| Requirement |
Which of the lines below include "estimate"? Each one should be copied out.
-------
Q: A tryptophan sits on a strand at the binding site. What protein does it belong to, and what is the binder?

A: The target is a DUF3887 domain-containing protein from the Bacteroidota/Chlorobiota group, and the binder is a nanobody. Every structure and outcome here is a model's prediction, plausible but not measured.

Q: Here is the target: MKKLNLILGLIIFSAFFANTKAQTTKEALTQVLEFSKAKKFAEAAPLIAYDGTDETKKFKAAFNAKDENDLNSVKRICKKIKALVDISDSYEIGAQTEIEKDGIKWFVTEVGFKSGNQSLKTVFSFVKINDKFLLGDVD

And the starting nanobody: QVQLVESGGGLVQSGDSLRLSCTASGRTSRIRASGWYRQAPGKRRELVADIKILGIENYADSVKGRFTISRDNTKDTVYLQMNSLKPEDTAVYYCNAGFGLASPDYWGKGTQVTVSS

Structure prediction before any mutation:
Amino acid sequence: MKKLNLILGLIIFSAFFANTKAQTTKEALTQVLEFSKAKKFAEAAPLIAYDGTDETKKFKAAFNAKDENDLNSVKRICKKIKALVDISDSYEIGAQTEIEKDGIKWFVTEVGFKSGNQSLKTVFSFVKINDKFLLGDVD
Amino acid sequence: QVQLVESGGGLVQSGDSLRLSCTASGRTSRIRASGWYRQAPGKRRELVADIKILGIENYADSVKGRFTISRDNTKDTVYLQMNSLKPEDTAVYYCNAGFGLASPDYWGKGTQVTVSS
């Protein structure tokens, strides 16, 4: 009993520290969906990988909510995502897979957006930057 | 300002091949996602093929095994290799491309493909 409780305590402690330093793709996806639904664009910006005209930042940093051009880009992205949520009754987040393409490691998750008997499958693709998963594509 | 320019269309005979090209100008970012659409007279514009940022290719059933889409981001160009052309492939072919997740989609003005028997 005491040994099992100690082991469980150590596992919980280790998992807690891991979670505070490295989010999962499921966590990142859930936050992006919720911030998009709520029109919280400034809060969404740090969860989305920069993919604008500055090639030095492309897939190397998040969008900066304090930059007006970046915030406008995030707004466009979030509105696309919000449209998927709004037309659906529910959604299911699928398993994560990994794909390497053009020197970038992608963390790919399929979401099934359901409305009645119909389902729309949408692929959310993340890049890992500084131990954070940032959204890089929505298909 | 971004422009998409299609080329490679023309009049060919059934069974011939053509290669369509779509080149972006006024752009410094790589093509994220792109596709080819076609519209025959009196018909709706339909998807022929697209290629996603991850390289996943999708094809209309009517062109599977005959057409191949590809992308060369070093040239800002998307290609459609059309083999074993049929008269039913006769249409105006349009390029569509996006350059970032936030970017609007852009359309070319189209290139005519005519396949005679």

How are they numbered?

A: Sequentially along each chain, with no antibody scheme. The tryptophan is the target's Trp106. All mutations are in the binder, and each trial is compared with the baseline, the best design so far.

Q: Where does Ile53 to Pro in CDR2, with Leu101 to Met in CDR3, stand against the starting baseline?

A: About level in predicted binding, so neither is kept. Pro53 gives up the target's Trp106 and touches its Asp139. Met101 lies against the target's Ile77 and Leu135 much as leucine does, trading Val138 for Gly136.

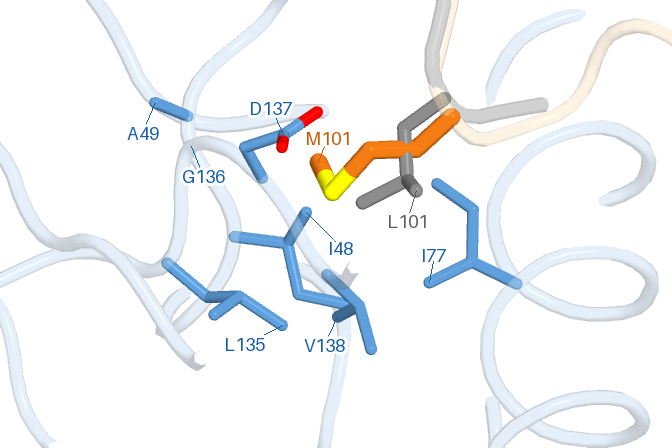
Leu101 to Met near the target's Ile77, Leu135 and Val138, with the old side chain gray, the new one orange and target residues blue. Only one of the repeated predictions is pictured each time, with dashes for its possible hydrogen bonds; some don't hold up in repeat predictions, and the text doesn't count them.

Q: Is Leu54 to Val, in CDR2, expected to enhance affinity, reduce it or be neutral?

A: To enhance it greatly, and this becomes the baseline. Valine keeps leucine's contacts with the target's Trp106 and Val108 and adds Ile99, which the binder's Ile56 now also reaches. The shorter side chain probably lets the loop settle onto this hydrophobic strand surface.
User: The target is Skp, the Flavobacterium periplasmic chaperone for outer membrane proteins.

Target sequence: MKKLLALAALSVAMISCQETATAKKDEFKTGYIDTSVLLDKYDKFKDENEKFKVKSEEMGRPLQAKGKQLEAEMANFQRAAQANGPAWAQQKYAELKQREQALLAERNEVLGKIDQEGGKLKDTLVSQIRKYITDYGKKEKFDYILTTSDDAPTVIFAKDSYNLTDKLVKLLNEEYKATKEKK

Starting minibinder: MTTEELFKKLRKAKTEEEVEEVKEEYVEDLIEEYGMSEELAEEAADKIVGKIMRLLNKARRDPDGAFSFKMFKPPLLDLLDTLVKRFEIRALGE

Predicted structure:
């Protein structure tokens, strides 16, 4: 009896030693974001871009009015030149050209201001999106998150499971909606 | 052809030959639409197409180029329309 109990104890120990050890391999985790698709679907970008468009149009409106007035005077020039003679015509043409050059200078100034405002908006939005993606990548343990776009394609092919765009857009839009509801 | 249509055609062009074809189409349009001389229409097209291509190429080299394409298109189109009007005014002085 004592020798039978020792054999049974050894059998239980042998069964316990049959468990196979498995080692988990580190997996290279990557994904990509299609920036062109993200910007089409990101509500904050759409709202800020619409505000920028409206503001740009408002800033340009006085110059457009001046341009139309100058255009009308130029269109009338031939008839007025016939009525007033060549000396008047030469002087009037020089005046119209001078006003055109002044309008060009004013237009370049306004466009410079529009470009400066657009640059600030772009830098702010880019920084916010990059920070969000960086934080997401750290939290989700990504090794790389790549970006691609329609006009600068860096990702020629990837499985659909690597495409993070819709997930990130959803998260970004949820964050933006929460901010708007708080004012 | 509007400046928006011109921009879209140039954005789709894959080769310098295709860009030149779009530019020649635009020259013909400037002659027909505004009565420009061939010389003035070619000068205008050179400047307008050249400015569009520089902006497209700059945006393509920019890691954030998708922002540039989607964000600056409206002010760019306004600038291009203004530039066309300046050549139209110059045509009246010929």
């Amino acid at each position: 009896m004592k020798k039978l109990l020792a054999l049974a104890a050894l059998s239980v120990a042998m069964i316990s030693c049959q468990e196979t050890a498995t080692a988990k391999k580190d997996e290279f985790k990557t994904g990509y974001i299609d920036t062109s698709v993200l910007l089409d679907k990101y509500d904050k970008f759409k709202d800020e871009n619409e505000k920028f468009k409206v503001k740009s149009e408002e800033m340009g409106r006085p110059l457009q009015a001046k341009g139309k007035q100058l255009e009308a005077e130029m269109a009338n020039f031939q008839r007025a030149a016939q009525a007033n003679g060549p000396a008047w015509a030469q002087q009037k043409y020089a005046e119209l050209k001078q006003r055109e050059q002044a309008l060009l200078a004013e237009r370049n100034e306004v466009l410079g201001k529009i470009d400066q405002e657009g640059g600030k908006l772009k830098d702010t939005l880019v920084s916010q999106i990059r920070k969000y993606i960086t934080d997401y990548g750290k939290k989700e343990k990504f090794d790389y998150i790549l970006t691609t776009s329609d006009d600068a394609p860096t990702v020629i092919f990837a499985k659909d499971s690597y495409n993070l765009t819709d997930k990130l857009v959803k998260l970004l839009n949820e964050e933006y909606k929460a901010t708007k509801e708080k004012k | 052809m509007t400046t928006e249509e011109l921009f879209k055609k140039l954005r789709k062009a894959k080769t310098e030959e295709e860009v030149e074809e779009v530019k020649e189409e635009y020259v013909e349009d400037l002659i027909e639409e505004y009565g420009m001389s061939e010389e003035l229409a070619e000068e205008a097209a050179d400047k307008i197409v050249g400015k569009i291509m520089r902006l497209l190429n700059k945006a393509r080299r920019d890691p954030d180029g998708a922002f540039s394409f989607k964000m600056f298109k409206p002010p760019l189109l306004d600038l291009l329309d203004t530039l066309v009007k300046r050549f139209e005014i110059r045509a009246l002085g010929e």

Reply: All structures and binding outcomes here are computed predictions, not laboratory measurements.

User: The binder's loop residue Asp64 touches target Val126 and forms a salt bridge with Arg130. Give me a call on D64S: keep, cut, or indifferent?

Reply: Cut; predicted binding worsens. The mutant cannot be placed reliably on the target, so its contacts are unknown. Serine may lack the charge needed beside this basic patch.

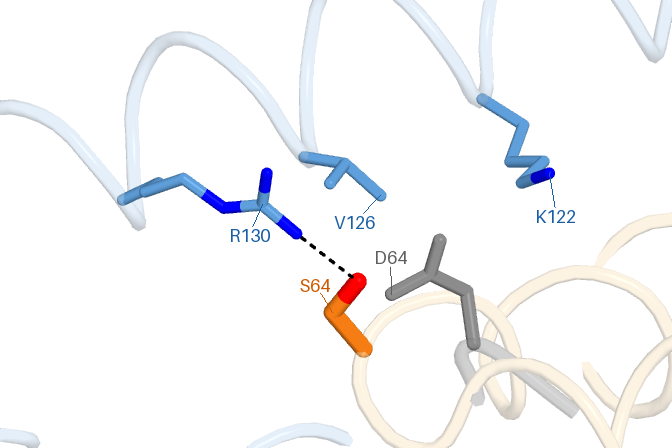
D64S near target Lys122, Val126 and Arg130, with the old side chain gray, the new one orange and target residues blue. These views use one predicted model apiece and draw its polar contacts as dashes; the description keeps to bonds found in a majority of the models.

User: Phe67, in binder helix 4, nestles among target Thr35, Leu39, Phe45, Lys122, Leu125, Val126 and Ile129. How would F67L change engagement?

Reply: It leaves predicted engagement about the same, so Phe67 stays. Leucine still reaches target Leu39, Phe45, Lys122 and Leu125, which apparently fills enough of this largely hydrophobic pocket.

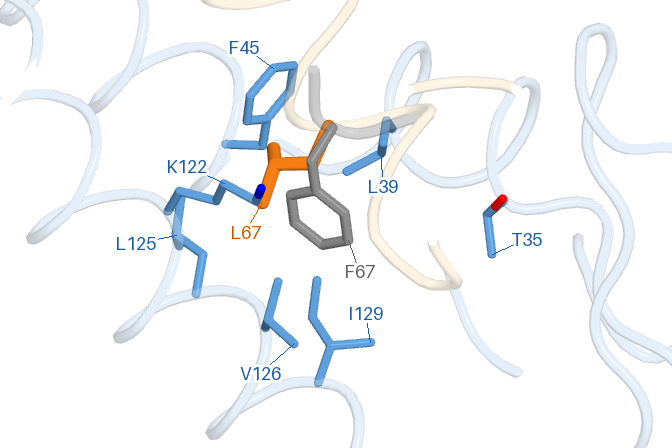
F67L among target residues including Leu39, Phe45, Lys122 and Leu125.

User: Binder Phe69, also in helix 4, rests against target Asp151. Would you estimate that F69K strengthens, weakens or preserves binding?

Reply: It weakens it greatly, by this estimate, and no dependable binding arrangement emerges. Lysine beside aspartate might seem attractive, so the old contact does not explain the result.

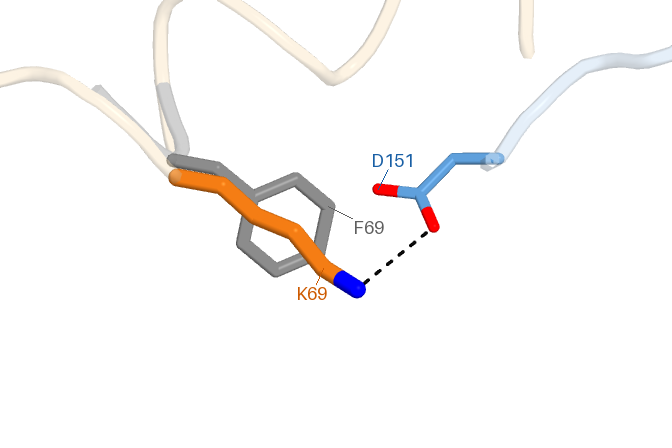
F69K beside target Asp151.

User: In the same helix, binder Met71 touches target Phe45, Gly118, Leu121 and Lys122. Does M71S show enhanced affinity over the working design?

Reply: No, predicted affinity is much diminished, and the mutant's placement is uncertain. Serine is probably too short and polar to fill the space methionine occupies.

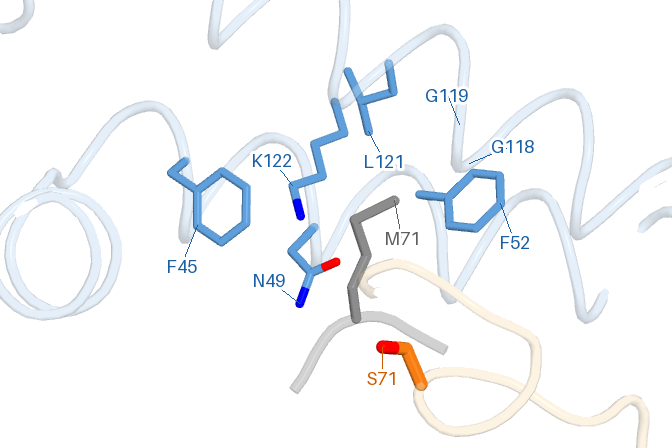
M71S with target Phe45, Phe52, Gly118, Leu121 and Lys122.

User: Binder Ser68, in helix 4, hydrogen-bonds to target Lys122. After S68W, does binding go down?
-------
| Reply to the exercise |
User: Binder Phe69, also in helix 4, rests against target Asp151. Would you estimate that F69K strengthens, weakens or preserves binding?
Reply: It weakens it greatly, by this estimate, and no dependable binding arrangement emerges. Lysine beside aspartate might seem attractive, so the old contact does not explain the result.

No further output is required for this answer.